On CNN, former Senator Rick Santorum of Pennsylvania, a Republican often put in the position of defending Trump over the years, appeared exasperated as he denounced the President’s loose talk of election thievery as “dangerous” and “shocking” and declared that “counting absentee ballots and counting mail-in ballots is not fraud..”
The New York Post, which published salacious articles on Hunter Biden planted by Trump’s associates before the election, headlined an article: “Downcast Trump Makes Baseless Election Fraud Claims in White House Address.” Even Fox News noted it had seen no “hard evidence” of widespread wrongdoing.

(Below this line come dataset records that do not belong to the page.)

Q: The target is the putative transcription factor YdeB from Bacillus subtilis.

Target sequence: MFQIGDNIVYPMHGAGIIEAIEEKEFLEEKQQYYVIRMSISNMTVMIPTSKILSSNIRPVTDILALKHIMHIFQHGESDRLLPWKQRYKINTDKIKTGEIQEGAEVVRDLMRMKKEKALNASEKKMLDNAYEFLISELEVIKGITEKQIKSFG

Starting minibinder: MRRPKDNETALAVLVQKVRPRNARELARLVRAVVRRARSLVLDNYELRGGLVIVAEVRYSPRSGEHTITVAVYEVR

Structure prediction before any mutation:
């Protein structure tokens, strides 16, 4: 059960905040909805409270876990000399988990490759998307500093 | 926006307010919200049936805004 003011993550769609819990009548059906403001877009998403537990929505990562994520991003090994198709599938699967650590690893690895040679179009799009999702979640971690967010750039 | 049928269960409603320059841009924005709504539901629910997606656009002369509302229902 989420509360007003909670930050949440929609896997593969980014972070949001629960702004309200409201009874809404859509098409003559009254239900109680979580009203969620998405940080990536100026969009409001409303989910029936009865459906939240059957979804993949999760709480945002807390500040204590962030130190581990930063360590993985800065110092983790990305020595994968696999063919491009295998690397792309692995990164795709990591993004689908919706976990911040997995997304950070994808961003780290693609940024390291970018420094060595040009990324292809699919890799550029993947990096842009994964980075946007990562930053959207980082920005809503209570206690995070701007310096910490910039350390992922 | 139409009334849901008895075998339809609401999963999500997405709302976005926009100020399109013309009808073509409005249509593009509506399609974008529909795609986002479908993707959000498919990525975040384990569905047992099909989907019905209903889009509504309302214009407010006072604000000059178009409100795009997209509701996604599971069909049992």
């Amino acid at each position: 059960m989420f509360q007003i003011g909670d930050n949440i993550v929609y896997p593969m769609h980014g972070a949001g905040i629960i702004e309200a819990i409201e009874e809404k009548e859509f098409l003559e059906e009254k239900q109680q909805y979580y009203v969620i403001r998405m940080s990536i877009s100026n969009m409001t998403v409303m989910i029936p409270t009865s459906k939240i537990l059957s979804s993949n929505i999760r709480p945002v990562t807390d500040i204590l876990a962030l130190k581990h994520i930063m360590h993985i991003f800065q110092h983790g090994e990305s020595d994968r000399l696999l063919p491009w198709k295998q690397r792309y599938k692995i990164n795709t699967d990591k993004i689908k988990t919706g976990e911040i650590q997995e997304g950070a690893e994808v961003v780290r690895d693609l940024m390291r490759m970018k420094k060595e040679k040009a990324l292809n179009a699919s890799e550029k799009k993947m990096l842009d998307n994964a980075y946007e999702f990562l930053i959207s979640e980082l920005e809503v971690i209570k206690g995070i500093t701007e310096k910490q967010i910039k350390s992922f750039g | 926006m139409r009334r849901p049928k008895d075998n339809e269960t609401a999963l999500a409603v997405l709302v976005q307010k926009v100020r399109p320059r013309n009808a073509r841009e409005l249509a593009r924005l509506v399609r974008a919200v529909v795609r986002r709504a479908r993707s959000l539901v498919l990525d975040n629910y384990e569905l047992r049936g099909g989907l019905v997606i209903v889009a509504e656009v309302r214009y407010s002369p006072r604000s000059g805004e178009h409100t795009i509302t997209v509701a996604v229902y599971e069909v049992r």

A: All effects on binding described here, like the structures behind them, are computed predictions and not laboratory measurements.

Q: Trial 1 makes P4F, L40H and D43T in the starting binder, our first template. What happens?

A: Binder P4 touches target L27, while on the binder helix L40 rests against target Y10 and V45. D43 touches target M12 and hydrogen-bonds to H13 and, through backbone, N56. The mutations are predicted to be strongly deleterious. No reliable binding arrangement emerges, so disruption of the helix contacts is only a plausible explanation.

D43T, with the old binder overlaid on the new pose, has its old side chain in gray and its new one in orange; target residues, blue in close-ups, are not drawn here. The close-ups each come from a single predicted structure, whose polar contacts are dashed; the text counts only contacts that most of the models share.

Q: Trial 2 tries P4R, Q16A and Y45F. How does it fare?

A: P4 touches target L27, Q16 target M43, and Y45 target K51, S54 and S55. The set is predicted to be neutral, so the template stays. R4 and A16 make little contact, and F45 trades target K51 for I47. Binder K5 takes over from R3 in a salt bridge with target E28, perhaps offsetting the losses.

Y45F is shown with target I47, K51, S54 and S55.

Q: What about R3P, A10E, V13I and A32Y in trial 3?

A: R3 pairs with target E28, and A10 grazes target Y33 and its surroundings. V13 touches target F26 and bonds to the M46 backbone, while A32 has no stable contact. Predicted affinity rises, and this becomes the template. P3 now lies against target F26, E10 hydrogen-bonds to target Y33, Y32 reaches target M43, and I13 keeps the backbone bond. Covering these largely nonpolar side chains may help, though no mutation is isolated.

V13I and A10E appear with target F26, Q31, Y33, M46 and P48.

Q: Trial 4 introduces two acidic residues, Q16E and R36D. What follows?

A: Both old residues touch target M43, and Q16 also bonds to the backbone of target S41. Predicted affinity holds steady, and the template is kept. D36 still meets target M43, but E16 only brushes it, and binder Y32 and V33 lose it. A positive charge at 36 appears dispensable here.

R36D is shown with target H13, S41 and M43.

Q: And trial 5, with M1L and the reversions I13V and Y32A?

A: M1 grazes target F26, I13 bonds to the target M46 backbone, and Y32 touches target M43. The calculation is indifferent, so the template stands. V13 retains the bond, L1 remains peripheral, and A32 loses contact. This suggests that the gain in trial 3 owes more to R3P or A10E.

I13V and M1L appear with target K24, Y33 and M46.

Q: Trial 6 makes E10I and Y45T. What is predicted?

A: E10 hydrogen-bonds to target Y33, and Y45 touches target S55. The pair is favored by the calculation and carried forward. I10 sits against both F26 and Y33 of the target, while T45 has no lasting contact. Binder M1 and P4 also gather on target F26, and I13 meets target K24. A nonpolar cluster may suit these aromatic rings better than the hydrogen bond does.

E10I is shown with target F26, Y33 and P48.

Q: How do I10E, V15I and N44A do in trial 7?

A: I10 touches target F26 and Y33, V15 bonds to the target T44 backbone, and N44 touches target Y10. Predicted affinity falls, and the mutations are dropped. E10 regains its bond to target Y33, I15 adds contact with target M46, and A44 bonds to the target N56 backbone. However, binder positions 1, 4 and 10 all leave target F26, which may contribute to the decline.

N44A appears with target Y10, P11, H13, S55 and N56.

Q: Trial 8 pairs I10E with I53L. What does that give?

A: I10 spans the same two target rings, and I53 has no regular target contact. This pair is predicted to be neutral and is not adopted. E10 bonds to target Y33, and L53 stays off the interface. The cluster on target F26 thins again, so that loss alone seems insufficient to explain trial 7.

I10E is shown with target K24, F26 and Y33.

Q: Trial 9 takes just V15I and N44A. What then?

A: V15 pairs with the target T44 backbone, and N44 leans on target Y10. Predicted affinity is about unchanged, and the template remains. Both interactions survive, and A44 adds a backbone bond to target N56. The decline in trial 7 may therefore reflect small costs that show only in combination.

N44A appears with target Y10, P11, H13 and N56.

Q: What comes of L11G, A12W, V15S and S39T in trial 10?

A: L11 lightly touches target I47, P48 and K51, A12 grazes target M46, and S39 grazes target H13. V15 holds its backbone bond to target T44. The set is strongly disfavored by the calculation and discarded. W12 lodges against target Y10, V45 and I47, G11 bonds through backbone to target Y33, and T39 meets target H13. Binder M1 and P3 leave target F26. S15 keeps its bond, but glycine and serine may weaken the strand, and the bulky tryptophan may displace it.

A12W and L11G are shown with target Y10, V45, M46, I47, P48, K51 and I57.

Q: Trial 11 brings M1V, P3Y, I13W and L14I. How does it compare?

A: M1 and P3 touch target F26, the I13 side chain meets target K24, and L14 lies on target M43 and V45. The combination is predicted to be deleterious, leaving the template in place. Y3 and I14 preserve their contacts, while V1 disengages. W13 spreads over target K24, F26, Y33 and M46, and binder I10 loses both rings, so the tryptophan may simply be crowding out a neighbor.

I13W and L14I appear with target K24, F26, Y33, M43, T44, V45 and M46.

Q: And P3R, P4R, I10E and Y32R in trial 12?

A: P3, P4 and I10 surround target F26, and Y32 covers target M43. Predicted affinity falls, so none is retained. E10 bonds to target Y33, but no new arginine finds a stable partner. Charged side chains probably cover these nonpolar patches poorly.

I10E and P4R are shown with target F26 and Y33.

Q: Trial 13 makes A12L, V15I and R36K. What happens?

“There is no defence for the President’s comments tonight undermining our Democratic process,” governor Larry Hogan, Republican of Maryland and a critic of the President, wrote on Twitter. “America is counting the votes, and we must respect the results as we always have before. No election or person is more important than our Democracy.”

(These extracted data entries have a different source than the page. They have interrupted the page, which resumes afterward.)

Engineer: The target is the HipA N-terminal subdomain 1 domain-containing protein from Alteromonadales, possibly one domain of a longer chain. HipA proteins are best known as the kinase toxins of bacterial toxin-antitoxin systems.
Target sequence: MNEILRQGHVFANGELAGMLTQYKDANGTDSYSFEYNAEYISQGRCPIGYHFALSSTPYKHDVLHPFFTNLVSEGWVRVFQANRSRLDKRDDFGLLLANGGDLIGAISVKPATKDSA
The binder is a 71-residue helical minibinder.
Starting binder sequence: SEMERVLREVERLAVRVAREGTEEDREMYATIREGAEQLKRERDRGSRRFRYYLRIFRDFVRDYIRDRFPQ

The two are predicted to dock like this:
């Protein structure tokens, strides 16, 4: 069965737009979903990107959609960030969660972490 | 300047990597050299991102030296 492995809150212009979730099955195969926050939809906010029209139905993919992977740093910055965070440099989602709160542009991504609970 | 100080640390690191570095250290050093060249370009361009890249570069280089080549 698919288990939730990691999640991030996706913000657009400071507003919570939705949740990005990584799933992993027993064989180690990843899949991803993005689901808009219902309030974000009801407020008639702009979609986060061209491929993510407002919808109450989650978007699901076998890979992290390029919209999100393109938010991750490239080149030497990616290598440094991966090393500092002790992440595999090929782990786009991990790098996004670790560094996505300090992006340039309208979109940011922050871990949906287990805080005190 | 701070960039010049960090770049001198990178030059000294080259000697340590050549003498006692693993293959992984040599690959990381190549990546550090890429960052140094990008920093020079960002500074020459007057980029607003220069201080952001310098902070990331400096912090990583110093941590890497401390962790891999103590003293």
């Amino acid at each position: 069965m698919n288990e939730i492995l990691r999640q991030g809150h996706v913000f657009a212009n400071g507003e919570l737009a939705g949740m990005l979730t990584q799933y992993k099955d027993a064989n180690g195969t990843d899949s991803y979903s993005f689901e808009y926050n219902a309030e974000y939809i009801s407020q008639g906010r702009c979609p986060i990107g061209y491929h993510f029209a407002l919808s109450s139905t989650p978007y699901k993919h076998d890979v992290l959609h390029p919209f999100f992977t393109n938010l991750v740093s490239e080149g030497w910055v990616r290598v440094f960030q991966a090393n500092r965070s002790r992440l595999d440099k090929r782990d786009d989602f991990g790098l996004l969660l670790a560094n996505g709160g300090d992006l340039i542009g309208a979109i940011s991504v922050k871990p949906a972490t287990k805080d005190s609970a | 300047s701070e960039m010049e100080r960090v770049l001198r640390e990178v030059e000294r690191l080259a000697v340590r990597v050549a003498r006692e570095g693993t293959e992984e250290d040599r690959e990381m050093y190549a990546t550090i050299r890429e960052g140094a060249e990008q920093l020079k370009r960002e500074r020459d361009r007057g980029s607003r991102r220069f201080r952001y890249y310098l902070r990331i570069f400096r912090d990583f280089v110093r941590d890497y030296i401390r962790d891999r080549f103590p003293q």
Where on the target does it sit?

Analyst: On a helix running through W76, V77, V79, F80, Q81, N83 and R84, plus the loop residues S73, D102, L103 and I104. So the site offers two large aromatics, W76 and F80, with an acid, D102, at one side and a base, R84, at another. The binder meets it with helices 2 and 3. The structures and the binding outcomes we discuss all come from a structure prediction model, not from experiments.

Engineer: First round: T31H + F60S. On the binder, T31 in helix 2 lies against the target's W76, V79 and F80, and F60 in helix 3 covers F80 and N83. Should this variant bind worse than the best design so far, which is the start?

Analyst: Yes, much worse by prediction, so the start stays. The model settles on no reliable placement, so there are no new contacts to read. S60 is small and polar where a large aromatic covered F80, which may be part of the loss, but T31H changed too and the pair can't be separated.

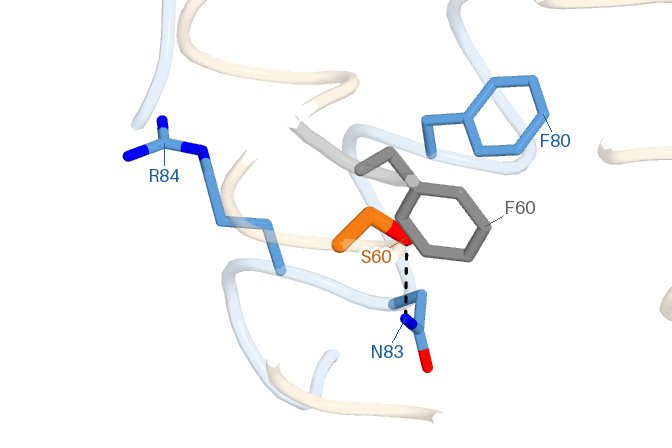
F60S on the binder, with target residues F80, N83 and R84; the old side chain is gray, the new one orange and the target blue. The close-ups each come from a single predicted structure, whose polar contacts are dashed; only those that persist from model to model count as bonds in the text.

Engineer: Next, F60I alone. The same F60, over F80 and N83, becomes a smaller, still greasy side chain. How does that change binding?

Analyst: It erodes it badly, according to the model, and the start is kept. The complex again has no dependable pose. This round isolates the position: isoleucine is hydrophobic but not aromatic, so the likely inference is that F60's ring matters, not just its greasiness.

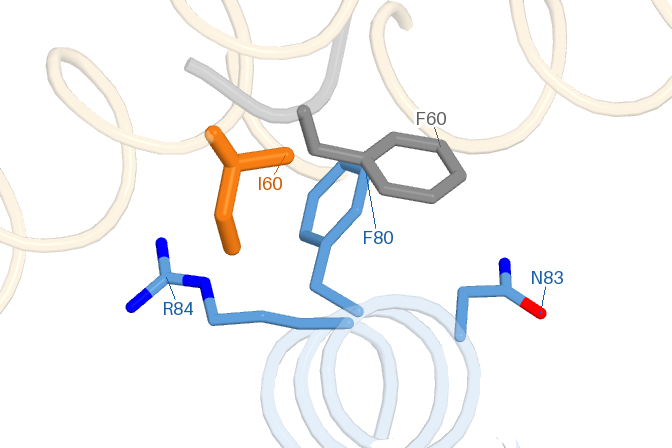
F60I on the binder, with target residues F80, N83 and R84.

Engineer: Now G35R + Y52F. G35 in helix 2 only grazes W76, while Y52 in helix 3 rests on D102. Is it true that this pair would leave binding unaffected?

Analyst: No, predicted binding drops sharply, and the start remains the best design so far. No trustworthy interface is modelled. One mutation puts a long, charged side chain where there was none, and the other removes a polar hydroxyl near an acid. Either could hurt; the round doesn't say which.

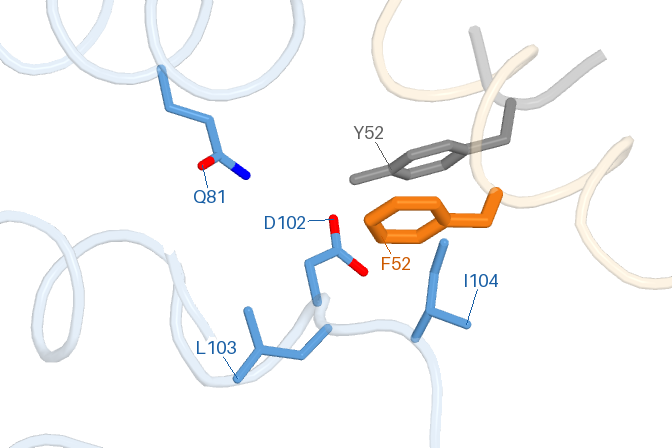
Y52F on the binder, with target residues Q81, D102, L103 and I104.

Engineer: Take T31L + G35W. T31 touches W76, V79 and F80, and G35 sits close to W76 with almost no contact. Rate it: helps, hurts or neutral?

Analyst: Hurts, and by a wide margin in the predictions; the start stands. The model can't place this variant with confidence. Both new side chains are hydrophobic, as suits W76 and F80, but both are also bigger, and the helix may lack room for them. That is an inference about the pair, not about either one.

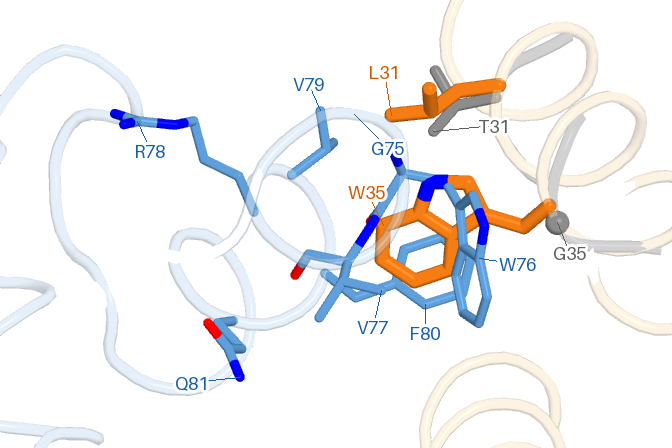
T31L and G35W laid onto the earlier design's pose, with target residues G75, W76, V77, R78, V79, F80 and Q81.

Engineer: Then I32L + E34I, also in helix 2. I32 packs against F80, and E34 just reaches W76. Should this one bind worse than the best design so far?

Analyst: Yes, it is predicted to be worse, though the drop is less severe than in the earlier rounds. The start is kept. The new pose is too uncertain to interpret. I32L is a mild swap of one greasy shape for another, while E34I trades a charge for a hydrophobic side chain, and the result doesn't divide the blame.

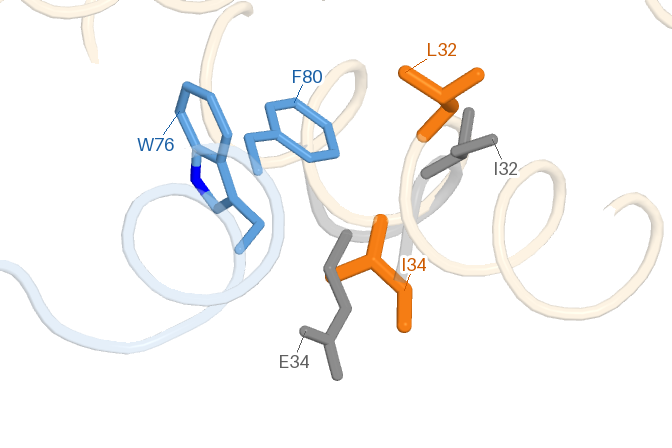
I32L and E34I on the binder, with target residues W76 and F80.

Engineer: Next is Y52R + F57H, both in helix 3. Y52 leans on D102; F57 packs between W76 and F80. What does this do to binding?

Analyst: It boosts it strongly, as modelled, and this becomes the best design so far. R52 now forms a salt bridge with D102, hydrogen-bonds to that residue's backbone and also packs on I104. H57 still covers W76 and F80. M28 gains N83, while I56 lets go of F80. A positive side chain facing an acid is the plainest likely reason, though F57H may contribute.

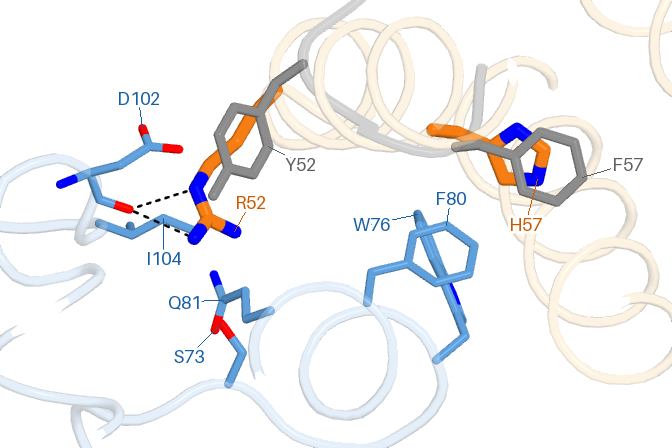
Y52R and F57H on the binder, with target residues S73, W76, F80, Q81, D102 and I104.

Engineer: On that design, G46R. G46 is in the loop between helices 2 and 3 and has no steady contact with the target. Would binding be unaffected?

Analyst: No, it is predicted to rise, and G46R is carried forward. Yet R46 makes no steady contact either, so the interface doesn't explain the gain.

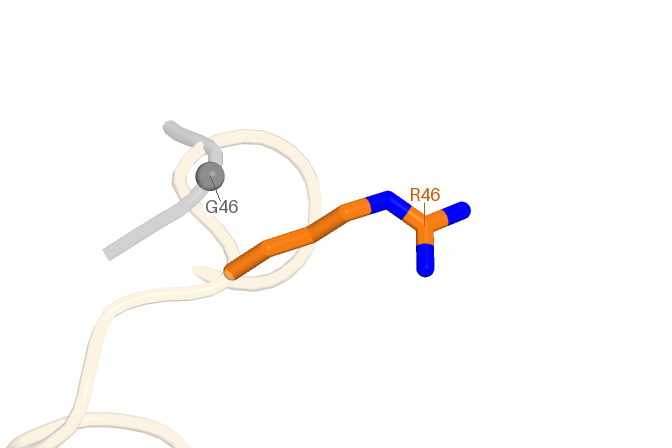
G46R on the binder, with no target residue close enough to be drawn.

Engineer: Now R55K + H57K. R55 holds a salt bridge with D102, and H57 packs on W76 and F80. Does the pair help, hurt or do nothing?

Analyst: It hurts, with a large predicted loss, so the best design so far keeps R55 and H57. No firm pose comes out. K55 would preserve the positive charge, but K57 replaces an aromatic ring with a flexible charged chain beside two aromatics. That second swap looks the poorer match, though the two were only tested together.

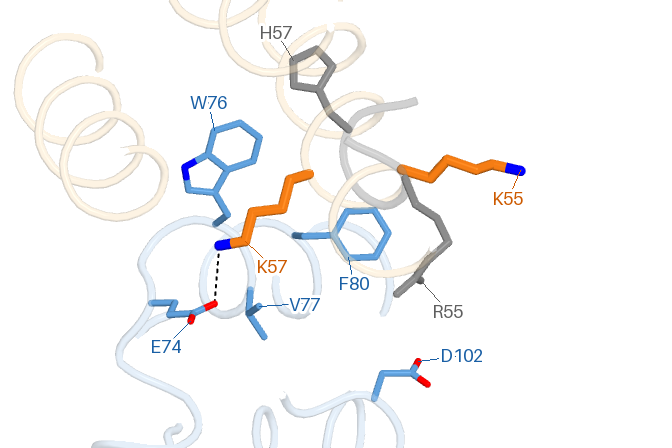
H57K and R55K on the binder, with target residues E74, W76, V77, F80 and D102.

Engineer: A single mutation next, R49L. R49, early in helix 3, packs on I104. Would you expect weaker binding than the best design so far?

Former governor Chris Christie, Republican of New Jersey and a longtime ally of Trump’s, likewise disputed the President. “I talk tonight now not as a former governor but as a former US attorney — there’s just no basis to make that argument tonight,” he said on ABC News. “There just isn’t.”
With his presidency on the line, Trump’s lonely appearance in the briefing room with no allies joining him and only staff members and reporters in attendance underscored how isolated he has become just two days after Election Day.
With vote counts in key states turning grimmer even as he spoke, Trump was poised to end this term in office the way he began his presidential campaign in 2015 — defended most vocally by family members and a few loyalists while Republican leaders held him at arm’s length rather than embrace outlandish claims.
With Republican members of Congress largely staying silent or issuing anodyne comments about the importance of transparent vote counting, Trump was left to dispatch his two adult sons to hold news conferences in Pennsylvania and Georgia to protest aspects of the vote count.
They were accompanied by allies like Rudolph W. Giuliani, his personal lawyer, and Corey Lewandowski, his first campaign manager from 2016. The same scene played out in Nevada, where a Trump ally, Richard Grenell, made claims about voting fraud that news outlets debunked a short time later.
Members of Trump’s inner circle sounded almost desperate as they sought to threaten other Republicans into backing Trump.